─── DATA FOR REVIEW ───
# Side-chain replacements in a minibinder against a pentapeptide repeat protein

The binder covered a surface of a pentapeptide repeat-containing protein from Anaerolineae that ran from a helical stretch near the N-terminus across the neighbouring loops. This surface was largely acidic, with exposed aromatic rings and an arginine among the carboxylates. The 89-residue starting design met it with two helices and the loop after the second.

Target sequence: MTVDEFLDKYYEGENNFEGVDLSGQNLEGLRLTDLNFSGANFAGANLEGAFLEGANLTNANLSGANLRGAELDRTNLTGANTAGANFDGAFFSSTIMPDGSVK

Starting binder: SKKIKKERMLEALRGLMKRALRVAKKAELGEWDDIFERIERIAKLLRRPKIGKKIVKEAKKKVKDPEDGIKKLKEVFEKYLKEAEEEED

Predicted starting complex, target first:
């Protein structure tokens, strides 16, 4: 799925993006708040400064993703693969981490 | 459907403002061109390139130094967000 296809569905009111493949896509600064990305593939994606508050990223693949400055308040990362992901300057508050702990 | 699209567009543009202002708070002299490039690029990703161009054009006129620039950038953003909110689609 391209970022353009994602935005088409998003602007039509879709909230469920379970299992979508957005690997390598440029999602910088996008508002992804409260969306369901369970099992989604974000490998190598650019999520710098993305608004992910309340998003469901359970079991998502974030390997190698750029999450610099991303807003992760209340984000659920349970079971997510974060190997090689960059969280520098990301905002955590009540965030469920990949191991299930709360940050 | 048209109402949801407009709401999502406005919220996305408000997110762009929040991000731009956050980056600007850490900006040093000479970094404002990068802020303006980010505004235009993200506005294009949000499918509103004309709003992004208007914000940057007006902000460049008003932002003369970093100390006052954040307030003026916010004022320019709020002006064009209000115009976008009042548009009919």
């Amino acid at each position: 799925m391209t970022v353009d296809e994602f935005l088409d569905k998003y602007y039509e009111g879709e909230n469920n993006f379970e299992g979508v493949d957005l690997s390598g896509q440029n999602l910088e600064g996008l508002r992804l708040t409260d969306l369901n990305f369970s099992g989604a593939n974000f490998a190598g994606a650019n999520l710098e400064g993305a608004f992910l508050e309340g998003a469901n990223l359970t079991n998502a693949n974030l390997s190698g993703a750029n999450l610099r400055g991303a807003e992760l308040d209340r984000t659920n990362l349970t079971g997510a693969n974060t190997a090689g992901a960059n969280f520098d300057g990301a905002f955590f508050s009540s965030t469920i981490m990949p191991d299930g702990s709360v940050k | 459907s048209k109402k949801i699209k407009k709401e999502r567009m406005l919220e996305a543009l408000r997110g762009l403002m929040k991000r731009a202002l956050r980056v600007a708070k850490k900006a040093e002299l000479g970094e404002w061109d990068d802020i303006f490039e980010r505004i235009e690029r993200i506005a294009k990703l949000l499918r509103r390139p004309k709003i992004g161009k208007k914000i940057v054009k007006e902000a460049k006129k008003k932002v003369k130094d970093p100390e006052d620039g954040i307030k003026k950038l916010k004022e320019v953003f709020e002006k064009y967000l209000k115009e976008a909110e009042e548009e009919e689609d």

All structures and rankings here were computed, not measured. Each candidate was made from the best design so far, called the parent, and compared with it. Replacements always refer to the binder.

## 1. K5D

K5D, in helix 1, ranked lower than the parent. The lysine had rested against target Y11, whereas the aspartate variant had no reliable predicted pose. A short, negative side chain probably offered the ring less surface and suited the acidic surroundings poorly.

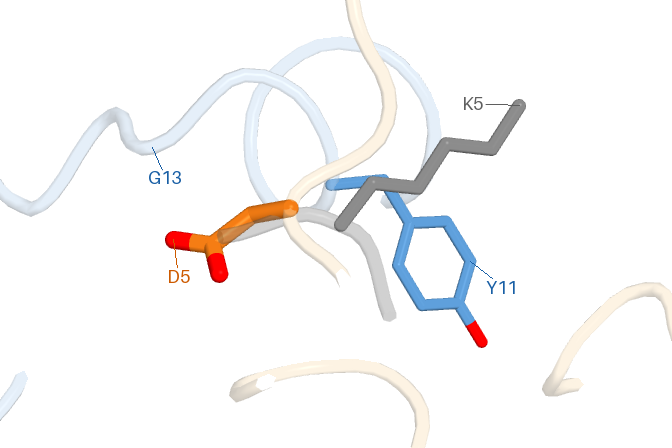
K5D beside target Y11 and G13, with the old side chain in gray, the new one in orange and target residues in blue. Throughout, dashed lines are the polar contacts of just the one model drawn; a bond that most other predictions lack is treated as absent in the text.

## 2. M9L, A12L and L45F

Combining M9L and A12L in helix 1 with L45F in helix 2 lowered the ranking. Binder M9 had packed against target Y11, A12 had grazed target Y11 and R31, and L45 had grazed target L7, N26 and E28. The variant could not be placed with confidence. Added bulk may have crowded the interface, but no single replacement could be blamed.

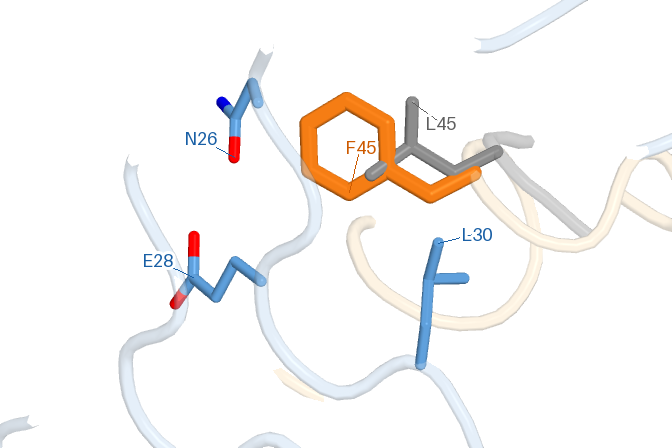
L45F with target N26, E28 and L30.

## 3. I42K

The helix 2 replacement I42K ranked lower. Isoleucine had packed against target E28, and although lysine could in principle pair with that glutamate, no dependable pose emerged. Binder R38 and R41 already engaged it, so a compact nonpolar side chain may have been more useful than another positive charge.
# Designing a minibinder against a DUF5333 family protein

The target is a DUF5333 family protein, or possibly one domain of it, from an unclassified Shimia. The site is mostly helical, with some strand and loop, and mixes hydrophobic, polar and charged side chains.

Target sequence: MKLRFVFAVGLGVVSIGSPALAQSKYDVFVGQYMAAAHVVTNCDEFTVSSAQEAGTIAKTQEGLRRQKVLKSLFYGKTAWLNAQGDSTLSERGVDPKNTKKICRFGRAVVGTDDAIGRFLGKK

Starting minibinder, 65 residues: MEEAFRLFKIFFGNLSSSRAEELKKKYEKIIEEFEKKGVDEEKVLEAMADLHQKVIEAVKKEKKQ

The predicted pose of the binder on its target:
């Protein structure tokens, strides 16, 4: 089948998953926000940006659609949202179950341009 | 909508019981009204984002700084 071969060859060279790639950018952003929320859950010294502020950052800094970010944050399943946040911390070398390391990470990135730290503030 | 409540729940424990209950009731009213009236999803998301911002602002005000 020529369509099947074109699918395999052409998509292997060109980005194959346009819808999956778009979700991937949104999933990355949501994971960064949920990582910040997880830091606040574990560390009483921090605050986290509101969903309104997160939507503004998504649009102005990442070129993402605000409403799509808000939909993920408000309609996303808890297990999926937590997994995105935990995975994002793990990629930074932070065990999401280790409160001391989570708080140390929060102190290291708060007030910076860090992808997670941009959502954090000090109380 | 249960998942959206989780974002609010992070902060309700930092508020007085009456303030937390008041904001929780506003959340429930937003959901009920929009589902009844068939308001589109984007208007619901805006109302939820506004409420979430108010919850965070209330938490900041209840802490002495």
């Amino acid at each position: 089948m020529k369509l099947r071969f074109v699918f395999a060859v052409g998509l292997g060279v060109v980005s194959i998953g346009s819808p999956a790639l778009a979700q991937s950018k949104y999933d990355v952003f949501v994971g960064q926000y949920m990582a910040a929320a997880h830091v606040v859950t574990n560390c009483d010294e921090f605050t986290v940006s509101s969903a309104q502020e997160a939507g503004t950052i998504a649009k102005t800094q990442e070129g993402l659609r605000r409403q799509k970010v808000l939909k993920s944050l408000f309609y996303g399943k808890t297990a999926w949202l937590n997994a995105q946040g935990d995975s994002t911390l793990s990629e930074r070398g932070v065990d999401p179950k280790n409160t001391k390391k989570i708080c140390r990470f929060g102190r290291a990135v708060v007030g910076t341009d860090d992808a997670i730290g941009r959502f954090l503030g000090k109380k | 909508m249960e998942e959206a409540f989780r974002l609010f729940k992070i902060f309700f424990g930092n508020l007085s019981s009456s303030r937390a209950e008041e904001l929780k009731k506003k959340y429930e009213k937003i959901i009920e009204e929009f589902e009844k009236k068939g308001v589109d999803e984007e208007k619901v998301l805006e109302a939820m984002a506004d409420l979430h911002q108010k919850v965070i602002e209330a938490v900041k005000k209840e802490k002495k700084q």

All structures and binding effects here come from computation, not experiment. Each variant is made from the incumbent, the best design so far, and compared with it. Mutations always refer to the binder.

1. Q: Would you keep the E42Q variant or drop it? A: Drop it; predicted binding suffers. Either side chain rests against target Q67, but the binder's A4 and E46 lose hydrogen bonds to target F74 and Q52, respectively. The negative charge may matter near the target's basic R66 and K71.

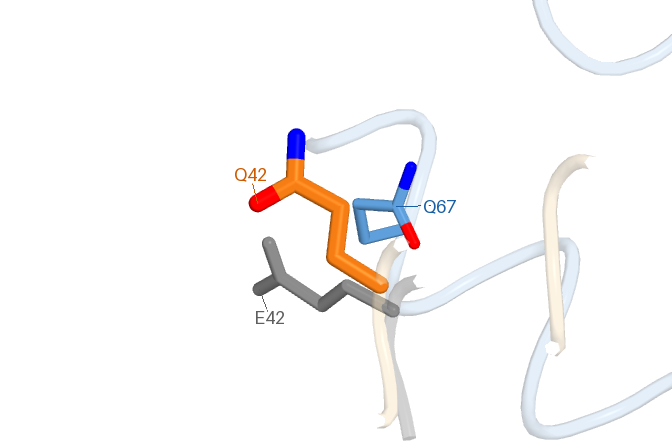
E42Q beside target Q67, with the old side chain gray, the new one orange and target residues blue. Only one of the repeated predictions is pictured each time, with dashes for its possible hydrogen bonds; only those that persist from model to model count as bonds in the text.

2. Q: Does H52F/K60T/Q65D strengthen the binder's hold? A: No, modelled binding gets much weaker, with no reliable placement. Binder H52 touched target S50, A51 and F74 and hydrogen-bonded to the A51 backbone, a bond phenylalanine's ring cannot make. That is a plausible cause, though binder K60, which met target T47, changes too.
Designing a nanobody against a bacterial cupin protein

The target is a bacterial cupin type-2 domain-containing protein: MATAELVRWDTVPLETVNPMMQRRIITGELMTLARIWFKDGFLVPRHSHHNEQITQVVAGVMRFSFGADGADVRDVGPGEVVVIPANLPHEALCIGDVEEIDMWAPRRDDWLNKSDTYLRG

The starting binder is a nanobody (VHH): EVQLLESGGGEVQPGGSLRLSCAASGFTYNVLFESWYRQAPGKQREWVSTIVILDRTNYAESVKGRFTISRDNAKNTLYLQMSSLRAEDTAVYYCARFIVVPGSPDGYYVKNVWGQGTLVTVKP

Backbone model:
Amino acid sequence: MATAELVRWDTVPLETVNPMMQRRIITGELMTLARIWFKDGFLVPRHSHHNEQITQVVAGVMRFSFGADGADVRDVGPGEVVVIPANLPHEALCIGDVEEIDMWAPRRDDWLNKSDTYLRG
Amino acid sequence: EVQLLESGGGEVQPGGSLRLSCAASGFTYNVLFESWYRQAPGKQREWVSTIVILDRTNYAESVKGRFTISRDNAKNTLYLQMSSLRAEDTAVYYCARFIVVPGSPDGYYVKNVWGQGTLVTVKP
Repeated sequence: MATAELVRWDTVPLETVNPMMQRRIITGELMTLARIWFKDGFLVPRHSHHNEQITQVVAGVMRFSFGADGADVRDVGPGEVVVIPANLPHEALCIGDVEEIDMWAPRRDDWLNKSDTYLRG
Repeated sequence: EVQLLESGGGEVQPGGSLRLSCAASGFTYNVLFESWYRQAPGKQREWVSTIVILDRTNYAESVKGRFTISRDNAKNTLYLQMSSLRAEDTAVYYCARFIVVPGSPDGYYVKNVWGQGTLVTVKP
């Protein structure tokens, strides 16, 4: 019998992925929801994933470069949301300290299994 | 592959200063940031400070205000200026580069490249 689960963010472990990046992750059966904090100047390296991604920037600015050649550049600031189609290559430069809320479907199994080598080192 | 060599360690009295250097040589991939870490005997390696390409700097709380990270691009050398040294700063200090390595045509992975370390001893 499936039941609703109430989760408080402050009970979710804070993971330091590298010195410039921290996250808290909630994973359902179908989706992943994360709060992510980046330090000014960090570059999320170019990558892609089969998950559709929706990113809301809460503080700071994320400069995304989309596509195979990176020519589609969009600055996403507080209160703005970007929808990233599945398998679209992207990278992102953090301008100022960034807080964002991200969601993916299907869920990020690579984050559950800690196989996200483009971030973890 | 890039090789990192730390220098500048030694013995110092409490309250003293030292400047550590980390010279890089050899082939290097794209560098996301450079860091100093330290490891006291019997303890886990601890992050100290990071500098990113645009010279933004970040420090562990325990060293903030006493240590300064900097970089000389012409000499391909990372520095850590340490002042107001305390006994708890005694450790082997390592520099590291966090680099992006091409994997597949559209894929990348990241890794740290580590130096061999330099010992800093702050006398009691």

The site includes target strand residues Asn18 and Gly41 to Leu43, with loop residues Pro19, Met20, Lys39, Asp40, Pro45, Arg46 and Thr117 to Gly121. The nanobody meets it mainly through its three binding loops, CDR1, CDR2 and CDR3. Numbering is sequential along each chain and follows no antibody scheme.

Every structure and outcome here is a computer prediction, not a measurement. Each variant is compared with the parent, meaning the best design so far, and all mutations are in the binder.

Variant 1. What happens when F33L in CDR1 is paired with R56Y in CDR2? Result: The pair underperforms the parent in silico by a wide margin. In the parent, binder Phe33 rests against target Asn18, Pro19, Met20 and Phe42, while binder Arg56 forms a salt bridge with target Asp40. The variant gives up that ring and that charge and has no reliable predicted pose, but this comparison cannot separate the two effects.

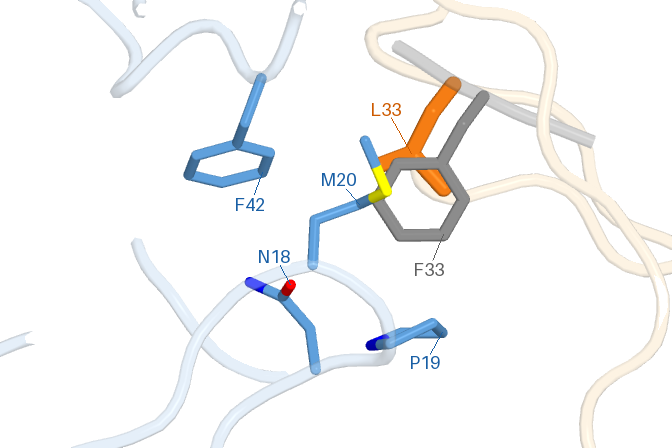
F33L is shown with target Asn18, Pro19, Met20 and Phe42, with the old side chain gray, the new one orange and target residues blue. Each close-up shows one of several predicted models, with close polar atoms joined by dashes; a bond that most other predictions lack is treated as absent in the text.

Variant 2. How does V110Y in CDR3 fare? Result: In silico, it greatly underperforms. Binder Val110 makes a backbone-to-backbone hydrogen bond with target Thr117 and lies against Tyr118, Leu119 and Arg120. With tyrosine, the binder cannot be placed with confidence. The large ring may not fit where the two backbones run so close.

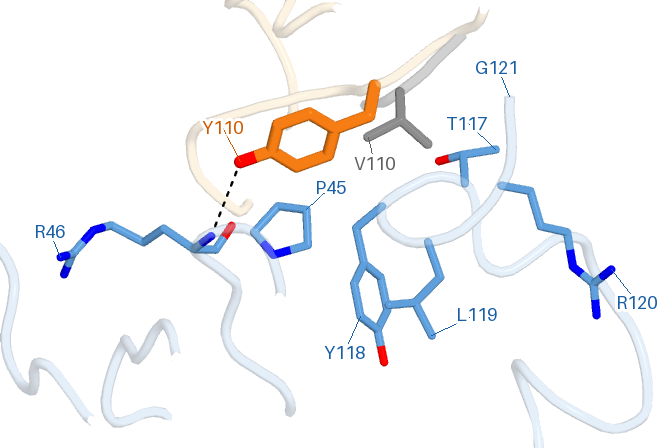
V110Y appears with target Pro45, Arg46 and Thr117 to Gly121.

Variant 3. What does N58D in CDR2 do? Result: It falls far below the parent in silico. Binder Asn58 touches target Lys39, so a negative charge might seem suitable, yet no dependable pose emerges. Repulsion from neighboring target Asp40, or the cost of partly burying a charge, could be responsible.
───
DIRECTIONS FOR THIS TASK: Return exactly, and only, the lines from the start of the listing through the line with "Predicted starting complex, target".

RESULT:
# Side-chain replacements in a minibinder against a pentapeptide repeat protein

The binder covered a surface of a pentapeptide repeat-containing protein from Anaerolineae that ran from a helical stretch near the N-terminus across the neighbouring loops. This surface was largely acidic, with exposed aromatic rings and an arginine among the carboxylates. The 89-residue starting design met it with two helices and the loop after the second.

Target sequence: MTVDEFLDKYYEGENNFEGVDLSGQNLEGLRLTDLNFSGANFAGANLEGAFLEGANLTNANLSGANLRGAELDRTNLTGANTAGANFDGAFFSSTIMPDGSVK

Starting binder: SKKIKKERMLEALRGLMKRALRVAKKAELGEWDDIFERIERIAKLLRRPKIGKKIVKEAKKKVKDPEDGIKKLKEVFEKYLKEAEEEED

Predicted starting complex, target first:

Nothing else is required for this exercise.